What you are asked to do: Check every line of the data below for the word "chain" and say how many have it, without further comment.

Dataset records:
———
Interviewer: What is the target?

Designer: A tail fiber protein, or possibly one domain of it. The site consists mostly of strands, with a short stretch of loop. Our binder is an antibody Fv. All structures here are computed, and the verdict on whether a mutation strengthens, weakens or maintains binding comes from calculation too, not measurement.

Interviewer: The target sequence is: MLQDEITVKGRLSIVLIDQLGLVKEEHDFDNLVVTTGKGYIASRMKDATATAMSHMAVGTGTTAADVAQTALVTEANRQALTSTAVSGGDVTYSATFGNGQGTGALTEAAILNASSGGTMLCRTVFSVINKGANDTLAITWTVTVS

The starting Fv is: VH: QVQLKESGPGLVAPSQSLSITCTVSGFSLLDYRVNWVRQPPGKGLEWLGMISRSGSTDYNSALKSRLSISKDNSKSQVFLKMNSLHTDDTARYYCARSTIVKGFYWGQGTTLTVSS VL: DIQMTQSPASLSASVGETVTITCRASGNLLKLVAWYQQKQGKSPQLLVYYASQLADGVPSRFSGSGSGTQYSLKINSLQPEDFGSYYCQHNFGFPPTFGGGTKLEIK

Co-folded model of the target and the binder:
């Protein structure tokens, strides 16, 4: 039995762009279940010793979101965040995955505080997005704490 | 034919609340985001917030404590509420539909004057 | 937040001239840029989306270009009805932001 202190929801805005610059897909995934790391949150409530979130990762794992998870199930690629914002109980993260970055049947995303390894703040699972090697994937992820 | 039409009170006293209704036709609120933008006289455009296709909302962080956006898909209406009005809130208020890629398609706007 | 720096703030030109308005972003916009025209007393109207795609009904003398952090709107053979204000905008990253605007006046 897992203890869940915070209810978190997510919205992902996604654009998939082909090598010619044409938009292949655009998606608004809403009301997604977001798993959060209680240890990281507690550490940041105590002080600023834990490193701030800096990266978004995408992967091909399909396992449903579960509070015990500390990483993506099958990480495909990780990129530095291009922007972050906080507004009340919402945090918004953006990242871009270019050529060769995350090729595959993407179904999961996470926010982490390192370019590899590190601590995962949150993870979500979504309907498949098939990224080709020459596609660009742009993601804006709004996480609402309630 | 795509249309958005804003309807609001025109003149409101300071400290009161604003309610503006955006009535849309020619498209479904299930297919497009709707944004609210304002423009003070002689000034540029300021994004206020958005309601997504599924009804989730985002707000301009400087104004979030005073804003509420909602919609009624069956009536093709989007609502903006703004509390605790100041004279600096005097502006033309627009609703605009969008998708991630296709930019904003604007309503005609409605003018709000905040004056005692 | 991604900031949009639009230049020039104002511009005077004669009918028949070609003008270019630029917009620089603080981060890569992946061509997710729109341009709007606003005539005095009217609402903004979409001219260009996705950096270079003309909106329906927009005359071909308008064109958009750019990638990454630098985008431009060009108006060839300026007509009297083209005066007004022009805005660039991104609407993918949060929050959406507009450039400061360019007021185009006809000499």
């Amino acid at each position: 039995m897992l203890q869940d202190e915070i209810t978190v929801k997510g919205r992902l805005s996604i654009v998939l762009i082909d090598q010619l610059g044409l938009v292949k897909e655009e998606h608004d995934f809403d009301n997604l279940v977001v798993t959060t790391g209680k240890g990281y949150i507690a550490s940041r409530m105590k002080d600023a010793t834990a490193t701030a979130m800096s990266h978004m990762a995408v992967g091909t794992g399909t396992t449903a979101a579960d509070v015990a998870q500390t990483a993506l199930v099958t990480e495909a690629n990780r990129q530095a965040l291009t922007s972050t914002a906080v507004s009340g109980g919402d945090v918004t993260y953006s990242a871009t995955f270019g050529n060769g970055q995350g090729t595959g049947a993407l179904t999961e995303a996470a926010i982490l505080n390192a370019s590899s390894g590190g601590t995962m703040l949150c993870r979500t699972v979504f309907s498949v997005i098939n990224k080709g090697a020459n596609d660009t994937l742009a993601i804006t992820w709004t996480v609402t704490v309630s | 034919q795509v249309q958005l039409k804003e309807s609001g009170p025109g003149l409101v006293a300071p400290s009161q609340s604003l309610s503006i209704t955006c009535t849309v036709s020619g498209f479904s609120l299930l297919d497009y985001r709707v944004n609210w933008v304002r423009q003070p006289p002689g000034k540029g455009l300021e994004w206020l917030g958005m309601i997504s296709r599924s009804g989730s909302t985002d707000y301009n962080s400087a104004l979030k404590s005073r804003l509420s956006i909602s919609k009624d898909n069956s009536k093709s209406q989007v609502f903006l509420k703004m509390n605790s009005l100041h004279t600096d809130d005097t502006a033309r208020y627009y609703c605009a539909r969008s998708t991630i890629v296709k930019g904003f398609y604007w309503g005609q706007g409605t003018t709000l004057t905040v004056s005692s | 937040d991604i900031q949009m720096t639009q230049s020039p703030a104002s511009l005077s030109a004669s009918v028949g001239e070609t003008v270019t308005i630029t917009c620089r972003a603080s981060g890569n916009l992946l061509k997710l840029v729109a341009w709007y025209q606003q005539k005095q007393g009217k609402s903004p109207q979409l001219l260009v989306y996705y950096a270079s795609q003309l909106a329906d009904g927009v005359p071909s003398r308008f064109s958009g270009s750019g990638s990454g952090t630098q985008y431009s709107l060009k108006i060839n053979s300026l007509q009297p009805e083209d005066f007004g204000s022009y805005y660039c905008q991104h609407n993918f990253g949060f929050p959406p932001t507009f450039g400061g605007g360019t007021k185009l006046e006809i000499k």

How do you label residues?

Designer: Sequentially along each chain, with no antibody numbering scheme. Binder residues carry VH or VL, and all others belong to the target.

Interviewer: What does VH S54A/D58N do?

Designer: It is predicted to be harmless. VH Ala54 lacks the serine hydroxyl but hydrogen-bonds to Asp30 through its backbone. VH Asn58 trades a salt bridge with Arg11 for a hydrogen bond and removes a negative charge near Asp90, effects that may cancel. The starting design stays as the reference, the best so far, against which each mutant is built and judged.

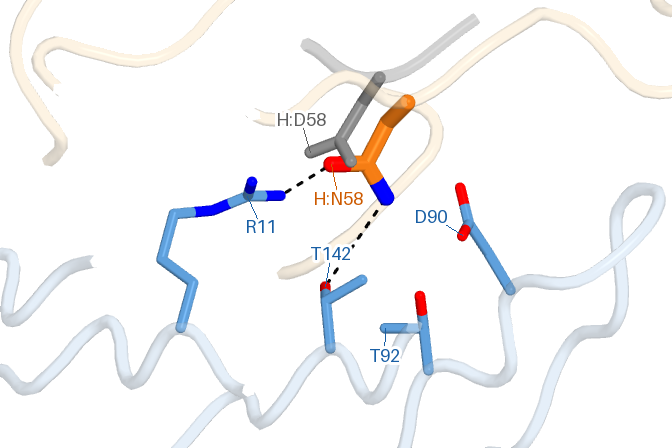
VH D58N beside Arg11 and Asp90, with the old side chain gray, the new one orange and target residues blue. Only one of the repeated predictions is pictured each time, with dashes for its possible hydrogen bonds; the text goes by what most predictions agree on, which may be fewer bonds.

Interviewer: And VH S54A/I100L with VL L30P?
———
Your solution: 2